Effect of high-intensity curing lights on the polymerization of bulk-fill composites.

OBJECTIVES

The purpose of this study was to investigate the effect of high-irradiance light-curing-units (LCUs) on the depth-of-cure (DoC) and degree-of-polymerization (DoP) of bulk-fill composites (BFCs).

METHODS

The DoC of composites (Beautifil-Bulk, SHOFU; Filtek-Bulk-Fill, 3M ESPE; Tetric-EvoCeram-Bulk-Fill, Ivoclar; Sonic-Fill-2, Kerr; Venus-Bulk-Fill, Heraeus; Z250, 3M-ESPE) were measured according to ISO-4049 using high-irradiance LCUs (FlashMax-P3, CMS-Dental; SPEC3, Coltene) and conventional LCU (Paradigm, 3M-ESPE) for exposure times: 3/9-s, 3/20-s, and 10/20-s respectively.
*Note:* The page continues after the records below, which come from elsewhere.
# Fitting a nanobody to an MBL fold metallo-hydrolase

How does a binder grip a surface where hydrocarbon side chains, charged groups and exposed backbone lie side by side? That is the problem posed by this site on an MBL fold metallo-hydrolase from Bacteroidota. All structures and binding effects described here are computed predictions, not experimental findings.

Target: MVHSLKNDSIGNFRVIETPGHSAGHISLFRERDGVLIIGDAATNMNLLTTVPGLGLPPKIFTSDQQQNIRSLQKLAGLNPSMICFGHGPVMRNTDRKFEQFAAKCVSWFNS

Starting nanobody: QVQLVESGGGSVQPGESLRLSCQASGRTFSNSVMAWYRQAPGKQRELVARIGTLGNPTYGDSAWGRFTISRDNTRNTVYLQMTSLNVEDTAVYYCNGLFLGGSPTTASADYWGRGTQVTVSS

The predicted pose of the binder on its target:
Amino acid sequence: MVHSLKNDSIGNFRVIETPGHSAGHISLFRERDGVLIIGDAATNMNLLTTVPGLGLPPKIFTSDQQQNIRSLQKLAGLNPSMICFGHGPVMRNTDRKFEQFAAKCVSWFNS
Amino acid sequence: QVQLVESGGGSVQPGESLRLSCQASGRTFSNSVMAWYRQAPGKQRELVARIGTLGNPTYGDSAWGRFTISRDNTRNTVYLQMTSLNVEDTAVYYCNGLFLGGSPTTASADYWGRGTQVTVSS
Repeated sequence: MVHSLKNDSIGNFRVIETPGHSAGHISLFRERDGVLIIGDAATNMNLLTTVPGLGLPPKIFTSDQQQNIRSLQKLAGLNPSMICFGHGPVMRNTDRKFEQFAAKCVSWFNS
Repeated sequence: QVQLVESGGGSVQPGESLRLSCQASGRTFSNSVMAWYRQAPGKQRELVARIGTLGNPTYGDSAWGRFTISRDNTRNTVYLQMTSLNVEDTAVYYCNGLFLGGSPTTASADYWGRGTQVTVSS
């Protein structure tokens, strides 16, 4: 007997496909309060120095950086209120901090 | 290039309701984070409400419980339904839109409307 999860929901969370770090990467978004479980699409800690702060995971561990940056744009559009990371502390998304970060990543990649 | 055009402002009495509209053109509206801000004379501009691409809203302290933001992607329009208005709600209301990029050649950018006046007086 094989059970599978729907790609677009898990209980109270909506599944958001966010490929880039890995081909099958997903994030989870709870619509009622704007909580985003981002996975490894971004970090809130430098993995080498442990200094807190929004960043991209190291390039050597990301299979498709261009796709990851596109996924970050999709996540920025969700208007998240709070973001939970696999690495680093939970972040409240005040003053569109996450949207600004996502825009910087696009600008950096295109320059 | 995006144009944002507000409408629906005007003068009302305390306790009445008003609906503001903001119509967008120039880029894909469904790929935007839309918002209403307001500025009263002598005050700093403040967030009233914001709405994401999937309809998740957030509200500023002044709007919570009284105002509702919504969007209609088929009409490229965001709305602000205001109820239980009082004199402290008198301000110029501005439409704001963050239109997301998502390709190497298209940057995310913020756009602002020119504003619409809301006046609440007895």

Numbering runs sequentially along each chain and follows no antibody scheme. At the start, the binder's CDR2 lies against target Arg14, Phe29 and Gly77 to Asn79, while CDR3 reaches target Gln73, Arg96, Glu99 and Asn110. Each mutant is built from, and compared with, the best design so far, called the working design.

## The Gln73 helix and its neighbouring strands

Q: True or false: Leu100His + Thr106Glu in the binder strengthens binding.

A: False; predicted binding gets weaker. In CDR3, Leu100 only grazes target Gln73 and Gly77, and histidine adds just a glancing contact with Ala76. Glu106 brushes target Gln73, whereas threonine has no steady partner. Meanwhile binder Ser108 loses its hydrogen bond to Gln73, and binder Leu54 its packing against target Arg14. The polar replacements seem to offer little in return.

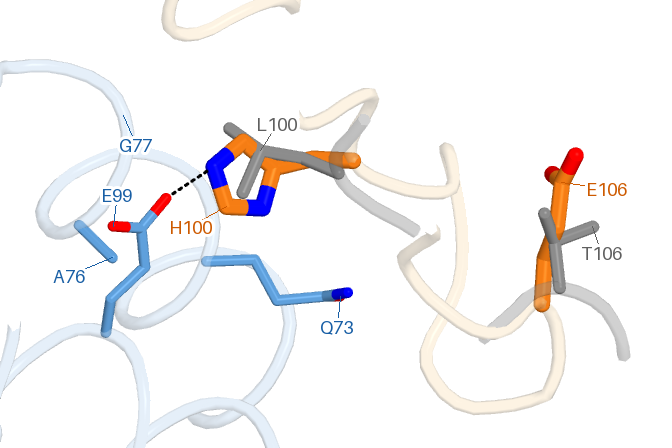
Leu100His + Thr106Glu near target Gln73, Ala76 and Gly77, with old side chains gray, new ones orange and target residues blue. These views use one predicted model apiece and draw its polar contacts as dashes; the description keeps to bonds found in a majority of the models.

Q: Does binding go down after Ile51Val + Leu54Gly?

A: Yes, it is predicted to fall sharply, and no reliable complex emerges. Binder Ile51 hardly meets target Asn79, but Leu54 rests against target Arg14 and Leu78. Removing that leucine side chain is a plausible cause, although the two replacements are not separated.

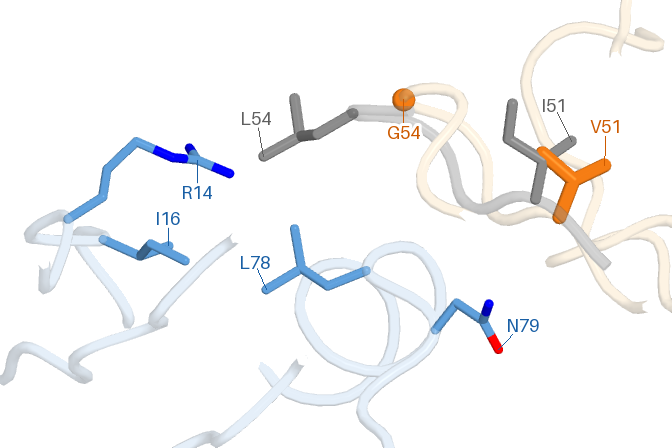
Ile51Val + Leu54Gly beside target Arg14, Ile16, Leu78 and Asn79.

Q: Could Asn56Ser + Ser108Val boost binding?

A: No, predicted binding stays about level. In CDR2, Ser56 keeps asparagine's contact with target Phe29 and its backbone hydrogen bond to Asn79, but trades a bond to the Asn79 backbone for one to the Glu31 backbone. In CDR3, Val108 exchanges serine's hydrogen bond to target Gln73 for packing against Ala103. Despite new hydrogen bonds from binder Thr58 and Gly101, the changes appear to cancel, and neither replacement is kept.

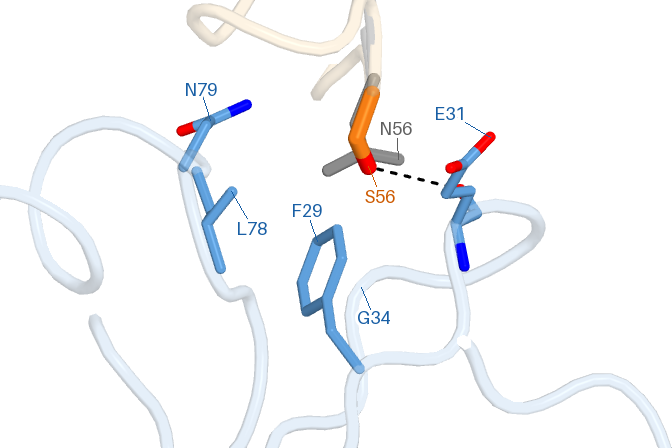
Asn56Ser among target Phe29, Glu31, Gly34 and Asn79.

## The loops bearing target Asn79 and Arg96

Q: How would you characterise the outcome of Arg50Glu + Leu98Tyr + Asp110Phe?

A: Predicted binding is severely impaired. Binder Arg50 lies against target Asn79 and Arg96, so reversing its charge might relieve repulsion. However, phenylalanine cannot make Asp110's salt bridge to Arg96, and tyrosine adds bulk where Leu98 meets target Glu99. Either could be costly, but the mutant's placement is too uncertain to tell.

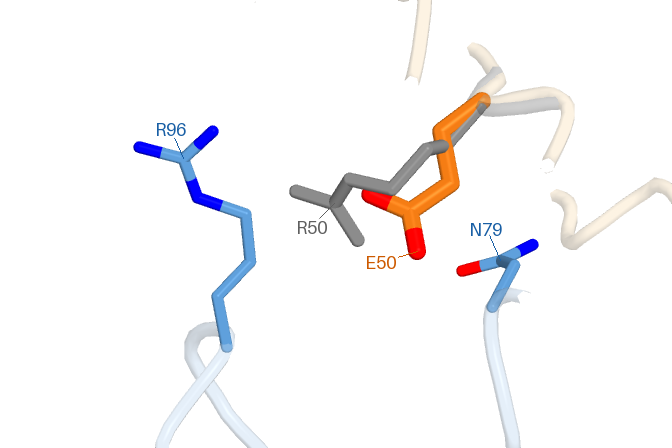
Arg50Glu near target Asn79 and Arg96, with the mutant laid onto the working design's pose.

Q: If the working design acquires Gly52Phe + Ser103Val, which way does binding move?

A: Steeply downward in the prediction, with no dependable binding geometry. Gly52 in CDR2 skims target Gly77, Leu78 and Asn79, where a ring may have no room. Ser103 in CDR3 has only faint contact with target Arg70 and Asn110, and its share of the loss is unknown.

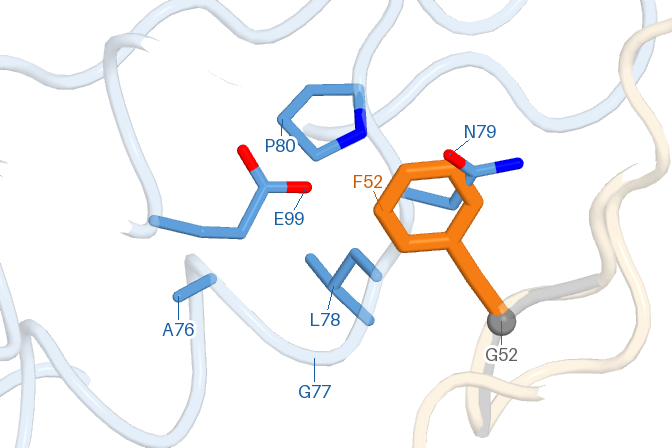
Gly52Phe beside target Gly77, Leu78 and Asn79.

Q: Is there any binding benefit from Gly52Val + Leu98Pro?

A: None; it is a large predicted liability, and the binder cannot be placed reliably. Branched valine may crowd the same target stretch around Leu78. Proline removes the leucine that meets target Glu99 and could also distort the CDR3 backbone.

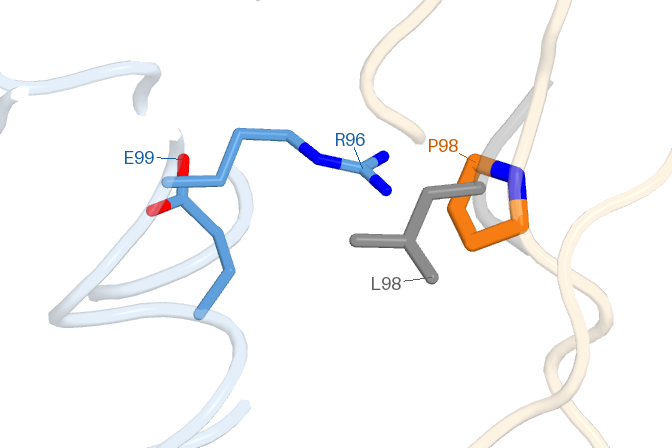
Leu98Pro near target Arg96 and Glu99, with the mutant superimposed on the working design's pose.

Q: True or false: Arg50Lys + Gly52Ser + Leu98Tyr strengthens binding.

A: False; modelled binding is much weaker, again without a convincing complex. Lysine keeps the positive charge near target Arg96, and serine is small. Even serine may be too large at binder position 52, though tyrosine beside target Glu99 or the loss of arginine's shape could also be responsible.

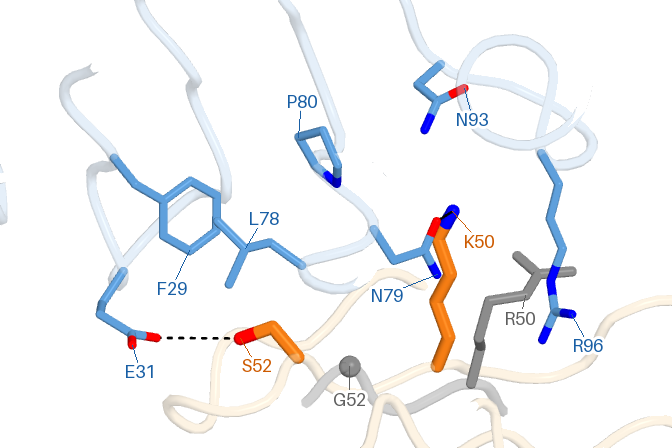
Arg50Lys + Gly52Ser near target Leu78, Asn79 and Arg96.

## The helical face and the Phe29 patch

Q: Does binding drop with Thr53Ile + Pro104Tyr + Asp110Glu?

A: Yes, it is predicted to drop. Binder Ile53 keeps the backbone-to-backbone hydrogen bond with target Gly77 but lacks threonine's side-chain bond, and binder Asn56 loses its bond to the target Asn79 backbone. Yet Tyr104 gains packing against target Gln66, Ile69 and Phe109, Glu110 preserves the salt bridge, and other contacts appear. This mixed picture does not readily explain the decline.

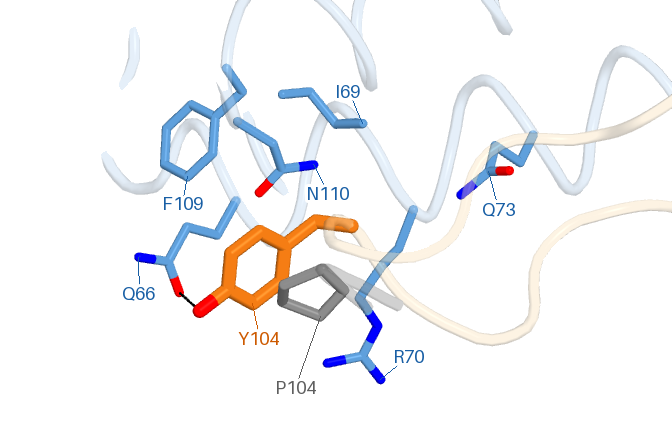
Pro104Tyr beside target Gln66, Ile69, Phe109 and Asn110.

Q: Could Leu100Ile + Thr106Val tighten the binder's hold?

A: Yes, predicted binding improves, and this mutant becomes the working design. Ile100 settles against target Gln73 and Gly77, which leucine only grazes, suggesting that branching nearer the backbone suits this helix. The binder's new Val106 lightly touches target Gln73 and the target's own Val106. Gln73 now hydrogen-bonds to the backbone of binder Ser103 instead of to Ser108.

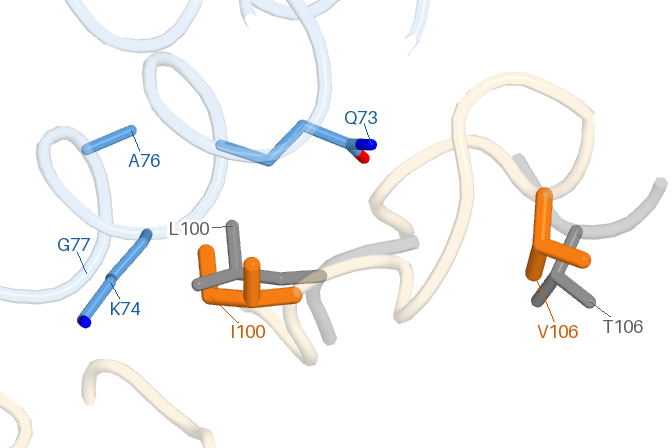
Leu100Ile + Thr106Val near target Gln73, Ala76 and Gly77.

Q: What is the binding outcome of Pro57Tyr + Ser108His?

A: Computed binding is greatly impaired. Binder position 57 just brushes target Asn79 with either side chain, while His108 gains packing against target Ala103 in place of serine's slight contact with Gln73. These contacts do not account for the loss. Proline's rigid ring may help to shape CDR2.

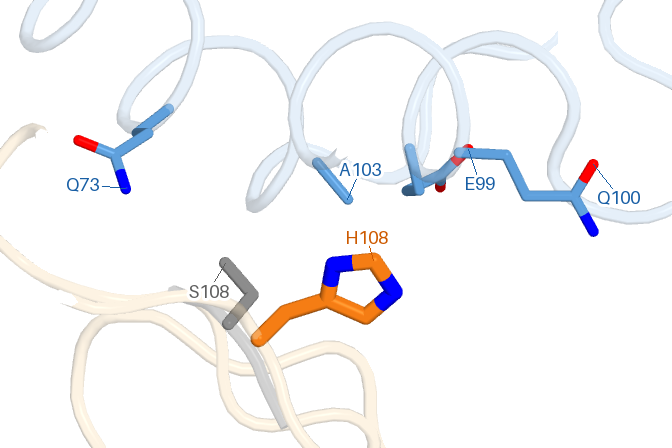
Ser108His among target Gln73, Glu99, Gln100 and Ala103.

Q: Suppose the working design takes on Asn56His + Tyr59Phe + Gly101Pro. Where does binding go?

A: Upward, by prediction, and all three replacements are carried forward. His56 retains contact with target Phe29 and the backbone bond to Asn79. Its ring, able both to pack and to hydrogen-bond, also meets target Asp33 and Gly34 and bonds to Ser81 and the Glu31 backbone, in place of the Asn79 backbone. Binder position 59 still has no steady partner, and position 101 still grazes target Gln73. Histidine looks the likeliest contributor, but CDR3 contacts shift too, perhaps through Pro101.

Using FTIR, the DoP per composite was measured at the bottom surface as a function of post-curing times for the LCUs at the same exposure times. Data was analyzed with nonlinear regression and ANOVA/Tukey.

RESULTS

Significant differences in DoC were found amongst the LCUs for the various exposure times. All BFCs failed to meet the DoC claimed by manufacturers and failed to satisfy ISO-4049 with the high-irradiance LCUs with 3-s exposures. Standard irradiance and 20-s exposures outperformed all other irradiance-exposure combinations for maximizing the DoC and DoP of BFCs. A minimum of 15.3J/cm radiant exposure was required to achieve an adequate maximum polymerization rate. Venus Bulk exhibited the highest DoC and DoP for any LCU-exposure-time combination.

SIGNIFICANCE

Among the different combinations of BFCs and LCUs, DoC and DoP were always increased with longer exposure time, but there exists a theoretical radiant-exposure limit beyond which DoP or DoC remains unchanged. However, high DoC or DoP are not always associated with one another. Thus, the exposure-reciprocity law must be approached thoughtfully since irradiance and exposure can independently affect DoP and DoC.